## Records drawn from a dataset
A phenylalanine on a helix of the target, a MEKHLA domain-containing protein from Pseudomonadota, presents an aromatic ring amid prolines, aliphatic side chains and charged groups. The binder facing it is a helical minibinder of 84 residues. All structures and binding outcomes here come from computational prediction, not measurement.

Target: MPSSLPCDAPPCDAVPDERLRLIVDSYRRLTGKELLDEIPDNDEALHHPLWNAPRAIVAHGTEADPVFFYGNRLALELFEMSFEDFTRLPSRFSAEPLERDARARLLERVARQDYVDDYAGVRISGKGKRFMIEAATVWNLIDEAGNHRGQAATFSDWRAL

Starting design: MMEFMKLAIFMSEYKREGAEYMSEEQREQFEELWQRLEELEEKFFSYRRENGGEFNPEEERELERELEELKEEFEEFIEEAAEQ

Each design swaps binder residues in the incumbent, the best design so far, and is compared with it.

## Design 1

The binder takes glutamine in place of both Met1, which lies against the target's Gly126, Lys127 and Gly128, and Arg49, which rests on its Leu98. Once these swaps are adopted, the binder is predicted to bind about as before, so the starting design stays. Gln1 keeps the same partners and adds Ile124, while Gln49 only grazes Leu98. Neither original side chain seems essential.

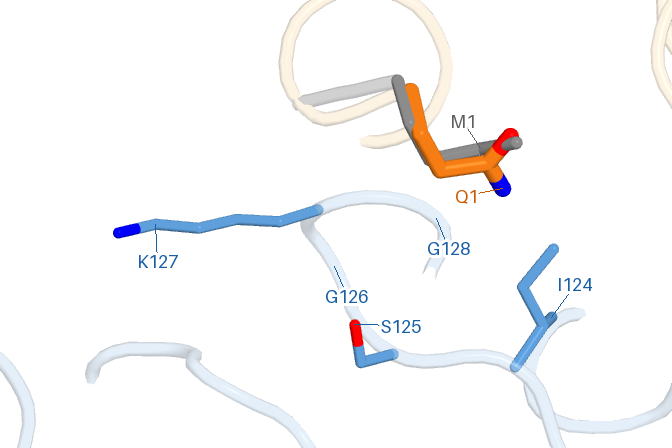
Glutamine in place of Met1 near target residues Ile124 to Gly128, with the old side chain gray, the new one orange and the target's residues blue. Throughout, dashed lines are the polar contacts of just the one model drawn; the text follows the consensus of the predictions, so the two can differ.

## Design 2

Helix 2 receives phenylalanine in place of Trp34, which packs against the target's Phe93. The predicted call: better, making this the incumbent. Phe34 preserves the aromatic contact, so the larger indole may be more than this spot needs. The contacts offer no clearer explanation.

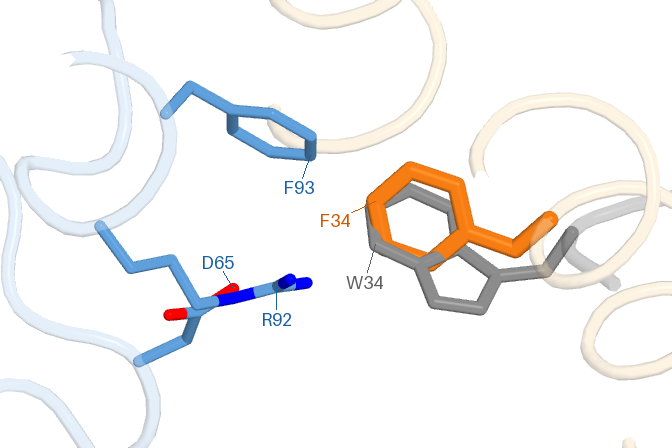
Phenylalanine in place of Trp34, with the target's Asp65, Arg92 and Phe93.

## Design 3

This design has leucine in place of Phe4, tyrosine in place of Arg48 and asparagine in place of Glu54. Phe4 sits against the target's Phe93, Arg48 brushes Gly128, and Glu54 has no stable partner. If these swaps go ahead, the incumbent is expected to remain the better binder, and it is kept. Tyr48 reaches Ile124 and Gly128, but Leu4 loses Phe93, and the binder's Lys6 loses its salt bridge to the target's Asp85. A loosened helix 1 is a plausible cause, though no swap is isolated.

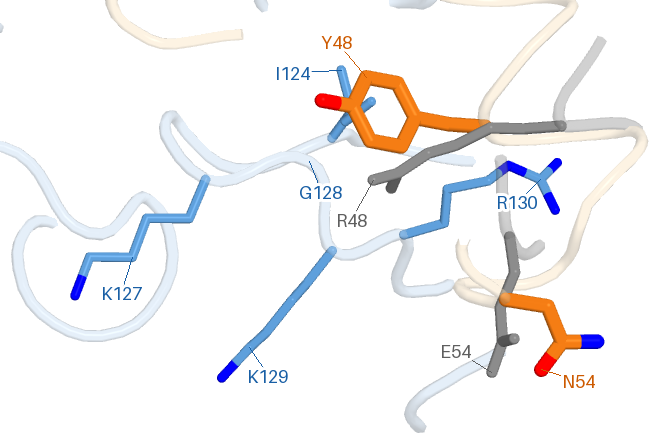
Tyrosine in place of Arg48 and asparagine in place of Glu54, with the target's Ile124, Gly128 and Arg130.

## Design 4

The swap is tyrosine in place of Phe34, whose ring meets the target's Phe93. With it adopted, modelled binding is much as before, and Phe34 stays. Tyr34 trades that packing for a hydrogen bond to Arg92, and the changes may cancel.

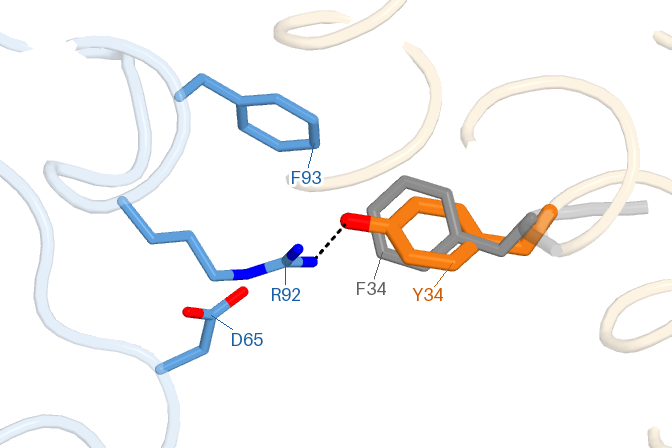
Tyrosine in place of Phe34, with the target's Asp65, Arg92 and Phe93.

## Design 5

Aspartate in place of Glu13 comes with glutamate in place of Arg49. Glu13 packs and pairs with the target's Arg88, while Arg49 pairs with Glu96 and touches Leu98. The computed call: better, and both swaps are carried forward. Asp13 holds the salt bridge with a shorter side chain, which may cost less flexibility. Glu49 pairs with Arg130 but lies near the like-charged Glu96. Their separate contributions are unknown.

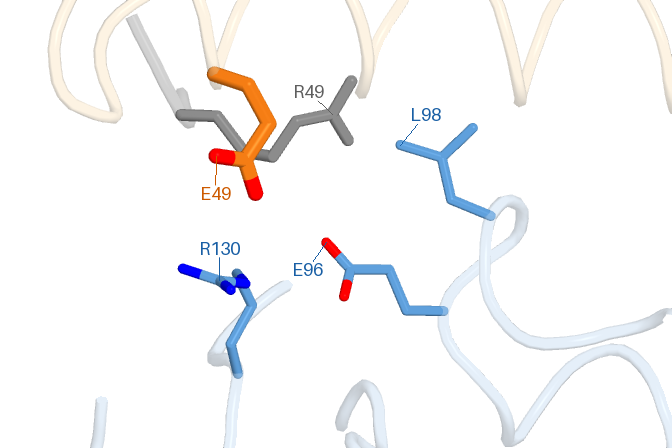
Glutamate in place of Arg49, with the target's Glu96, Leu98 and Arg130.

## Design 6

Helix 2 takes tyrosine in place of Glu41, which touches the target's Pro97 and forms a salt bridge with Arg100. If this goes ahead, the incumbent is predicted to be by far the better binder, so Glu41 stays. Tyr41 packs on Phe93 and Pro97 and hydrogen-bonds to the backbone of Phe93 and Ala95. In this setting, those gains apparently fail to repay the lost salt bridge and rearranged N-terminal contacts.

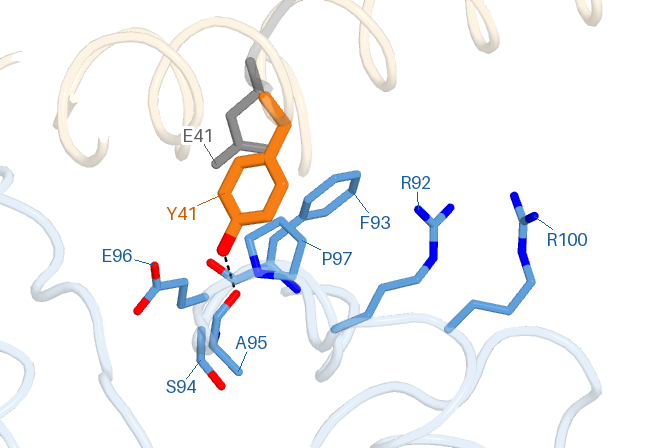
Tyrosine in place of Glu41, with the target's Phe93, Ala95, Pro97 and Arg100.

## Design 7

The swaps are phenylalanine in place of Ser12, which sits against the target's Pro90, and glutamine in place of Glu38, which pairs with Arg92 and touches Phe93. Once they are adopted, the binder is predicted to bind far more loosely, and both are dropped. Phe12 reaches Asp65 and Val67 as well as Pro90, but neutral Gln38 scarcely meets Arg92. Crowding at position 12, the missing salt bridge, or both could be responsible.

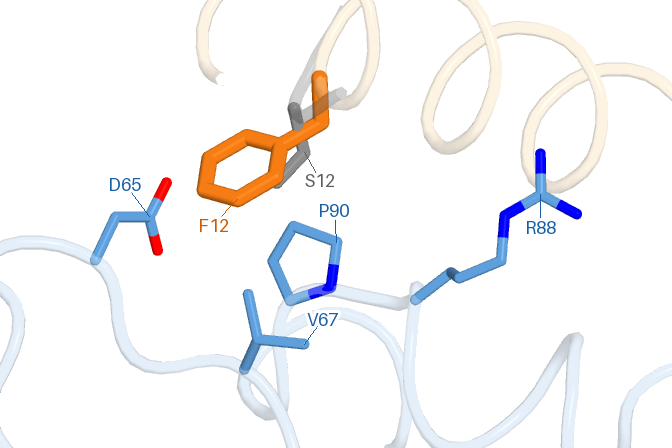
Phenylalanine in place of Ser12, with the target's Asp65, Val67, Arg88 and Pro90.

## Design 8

## TASK
Start at the top line above and repeat the records verbatim, leaving images out.

## SOLUTION
A phenylalanine on a helix of the target, a MEKHLA domain-containing protein from Pseudomonadota, presents an aromatic ring amid prolines, aliphatic side chains and charged groups. The binder facing it is a helical minibinder of 84 residues. All structures and binding outcomes here come from computational prediction, not measurement.

Target: MPSSLPCDAPPCDAVPDERLRLIVDSYRRLTGKELLDEIPDNDEALHHPLWNAPRAIVAHGTEADPVFFYGNRLALELFEMSFEDFTRLPSRFSAEPLERDARARLLERVARQDYVDDYAGVRISGKGKRFMIEAATVWNLIDEAGNHRGQAATFSDWRAL

Starting design: MMEFMKLAIFMSEYKREGAEYMSEEQREQFEELWQRLEELEEKFFSYRRENGGEFNPEEERELERELEELKEEFEEFIEEAAEQ

Each design swaps binder residues in the incumbent, the best design so far, and is compared with it.

## Design 1

The binder takes glutamine in place of both Met1, which lies against the target's Gly126, Lys127 and Gly128, and Arg49, which rests on its Leu98. Once these swaps are adopted, the binder is predicted to bind about as before, so the starting design stays. Gln1 keeps the same partners and adds Ile124, while Gln49 only grazes Leu98. Neither original side chain seems essential.

Glutamine in place of Met1 near target residues Ile124 to Gly128, with the old side chain gray, the new one orange and the target's residues blue. Throughout, dashed lines are the polar contacts of just the one model drawn; the text follows the consensus of the predictions, so the two can differ.

## Design 2

Helix 2 receives phenylalanine in place of Trp34, which packs against the target's Phe93. The predicted call: better, making this the incumbent. Phe34 preserves the aromatic contact, so the larger indole may be more than this spot needs. The contacts offer no clearer explanation.

Phenylalanine in place of Trp34, with the target's Asp65, Arg92 and Phe93.

## Design 3

This design has leucine in place of Phe4, tyrosine in place of Arg48 and asparagine in place of Glu54. Phe4 sits against the target's Phe93, Arg48 brushes Gly128, and Glu54 has no stable partner. If these swaps go ahead, the incumbent is expected to remain the better binder, and it is kept. Tyr48 reaches Ile124 and Gly128, but Leu4 loses Phe93, and the binder's Lys6 loses its salt bridge to the target's Asp85. A loosened helix 1 is a plausible cause, though no swap is isolated.

Tyrosine in place of Arg48 and asparagine in place of Glu54, with the target's Ile124, Gly128 and Arg130.

## Design 4

The swap is tyrosine in place of Phe34, whose ring meets the target's Phe93. With it adopted, modelled binding is much as before, and Phe34 stays. Tyr34 trades that packing for a hydrogen bond to Arg92, and the changes may cancel.

Tyrosine in place of Phe34, with the target's Asp65, Arg92 and Phe93.

## Design 5

Aspartate in place of Glu13 comes with glutamate in place of Arg49. Glu13 packs and pairs with the target's Arg88, while Arg49 pairs with Glu96 and touches Leu98. The computed call: better, and both swaps are carried forward. Asp13 holds the salt bridge with a shorter side chain, which may cost less flexibility. Glu49 pairs with Arg130 but lies near the like-charged Glu96. Their separate contributions are unknown.

Glutamate in place of Arg49, with the target's Glu96, Leu98 and Arg130.

## Design 6

Helix 2 takes tyrosine in place of Glu41, which touches the target's Pro97 and forms a salt bridge with Arg100. If this goes ahead, the incumbent is predicted to be by far the better binder, so Glu41 stays. Tyr41 packs on Phe93 and Pro97 and hydrogen-bonds to the backbone of Phe93 and Ala95. In this setting, those gains apparently fail to repay the lost salt bridge and rearranged N-terminal contacts.

Tyrosine in place of Glu41, with the target's Phe93, Ala95, Pro97 and Arg100.

## Design 7

The swaps are phenylalanine in place of Ser12, which sits against the target's Pro90, and glutamine in place of Glu38, which pairs with Arg92 and touches Phe93. Once they are adopted, the binder is predicted to bind far more loosely, and both are dropped. Phe12 reaches Asp65 and Val67 as well as Pro90, but neutral Gln38 scarcely meets Arg92. Crowding at position 12, the missing salt bridge, or both could be responsible.

Phenylalanine in place of Ser12, with the target's Asp65, Val67, Arg88 and Pro90.

## Design 8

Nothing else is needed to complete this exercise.